■ **Stored records**
========

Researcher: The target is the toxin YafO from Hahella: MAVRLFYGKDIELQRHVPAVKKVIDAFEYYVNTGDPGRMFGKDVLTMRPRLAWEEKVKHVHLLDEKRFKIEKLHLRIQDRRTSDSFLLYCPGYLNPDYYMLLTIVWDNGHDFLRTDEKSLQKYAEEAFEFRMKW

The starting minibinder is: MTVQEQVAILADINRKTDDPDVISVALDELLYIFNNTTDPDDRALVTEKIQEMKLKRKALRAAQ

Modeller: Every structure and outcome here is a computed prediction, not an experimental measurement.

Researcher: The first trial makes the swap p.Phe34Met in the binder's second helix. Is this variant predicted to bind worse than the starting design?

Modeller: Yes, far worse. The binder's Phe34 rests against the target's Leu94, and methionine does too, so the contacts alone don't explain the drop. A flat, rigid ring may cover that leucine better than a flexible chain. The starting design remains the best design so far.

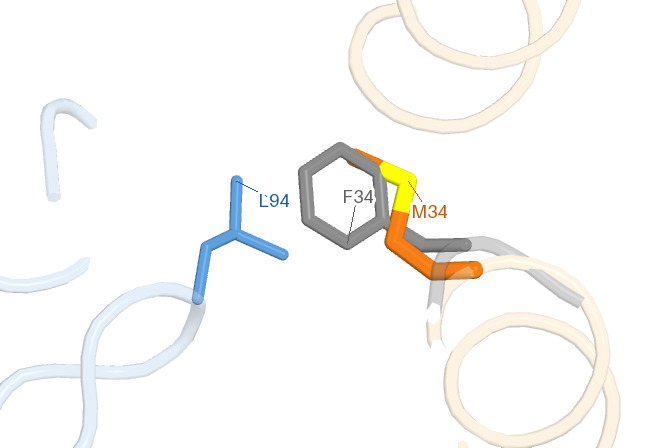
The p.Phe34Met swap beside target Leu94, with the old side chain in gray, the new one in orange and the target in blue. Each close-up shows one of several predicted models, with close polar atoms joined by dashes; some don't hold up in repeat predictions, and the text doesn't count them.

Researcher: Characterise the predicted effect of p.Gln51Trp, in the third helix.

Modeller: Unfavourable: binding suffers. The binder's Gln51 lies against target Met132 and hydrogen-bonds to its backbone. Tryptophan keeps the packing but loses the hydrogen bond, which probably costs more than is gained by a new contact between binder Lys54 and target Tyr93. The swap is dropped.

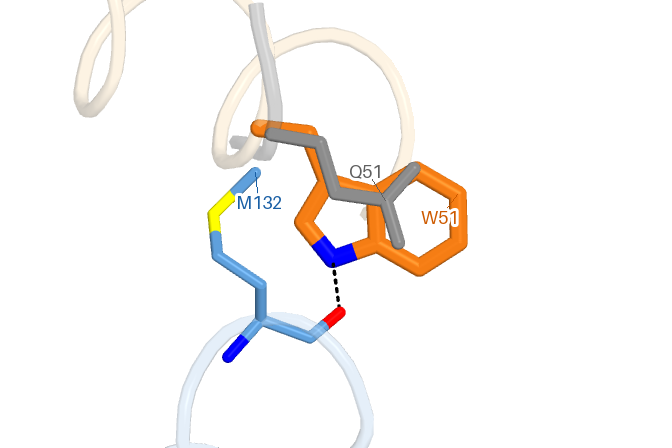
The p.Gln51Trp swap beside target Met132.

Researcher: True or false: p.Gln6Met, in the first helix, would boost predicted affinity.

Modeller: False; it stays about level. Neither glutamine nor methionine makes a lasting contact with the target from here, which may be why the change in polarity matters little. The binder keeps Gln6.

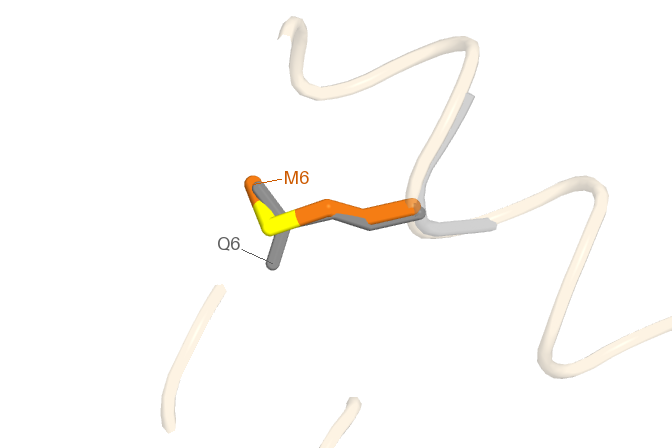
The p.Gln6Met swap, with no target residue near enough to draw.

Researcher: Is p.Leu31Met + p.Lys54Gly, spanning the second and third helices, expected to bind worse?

========

■ **Problem to solve**
An exact copy of the entries above is required, with the pictures left out.

■ **Solution to the exercise**
Researcher: The target is the toxin YafO from Hahella: MAVRLFYGKDIELQRHVPAVKKVIDAFEYYVNTGDPGRMFGKDVLTMRPRLAWEEKVKHVHLLDEKRFKIEKLHLRIQDRRTSDSFLLYCPGYLNPDYYMLLTIVWDNGHDFLRTDEKSLQKYAEEAFEFRMKW

The starting minibinder is: MTVQEQVAILADINRKTDDPDVISVALDELLYIFNNTTDPDDRALVTEKIQEMKLKRKALRAAQ

Modeller: Every structure and outcome here is a computed prediction, not an experimental measurement.

Researcher: The first trial makes the swap p.Phe34Met in the binder's second helix. Is this variant predicted to bind worse than the starting design?

Modeller: Yes, far worse. The binder's Phe34 rests against the target's Leu94, and methionine does too, so the contacts alone don't explain the drop. A flat, rigid ring may cover that leucine better than a flexible chain. The starting design remains the best design so far.

The p.Phe34Met swap beside target Leu94, with the old side chain in gray, the new one in orange and the target in blue. Each close-up shows one of several predicted models, with close polar atoms joined by dashes; some don't hold up in repeat predictions, and the text doesn't count them.

Researcher: Characterise the predicted effect of p.Gln51Trp, in the third helix.

Modeller: Unfavourable: binding suffers. The binder's Gln51 lies against target Met132 and hydrogen-bonds to its backbone. Tryptophan keeps the packing but loses the hydrogen bond, which probably costs more than is gained by a new contact between binder Lys54 and target Tyr93. The swap is dropped.

The p.Gln51Trp swap beside target Met132.

Researcher: True or false: p.Gln6Met, in the first helix, would boost predicted affinity.

Modeller: False; it stays about level. Neither glutamine nor methionine makes a lasting contact with the target from here, which may be why the change in polarity matters little. The binder keeps Gln6.

The p.Gln6Met swap, with no target residue near enough to draw.

Researcher: Is p.Leu31Met + p.Lys54Gly, spanning the second and third helices, expected to bind worse?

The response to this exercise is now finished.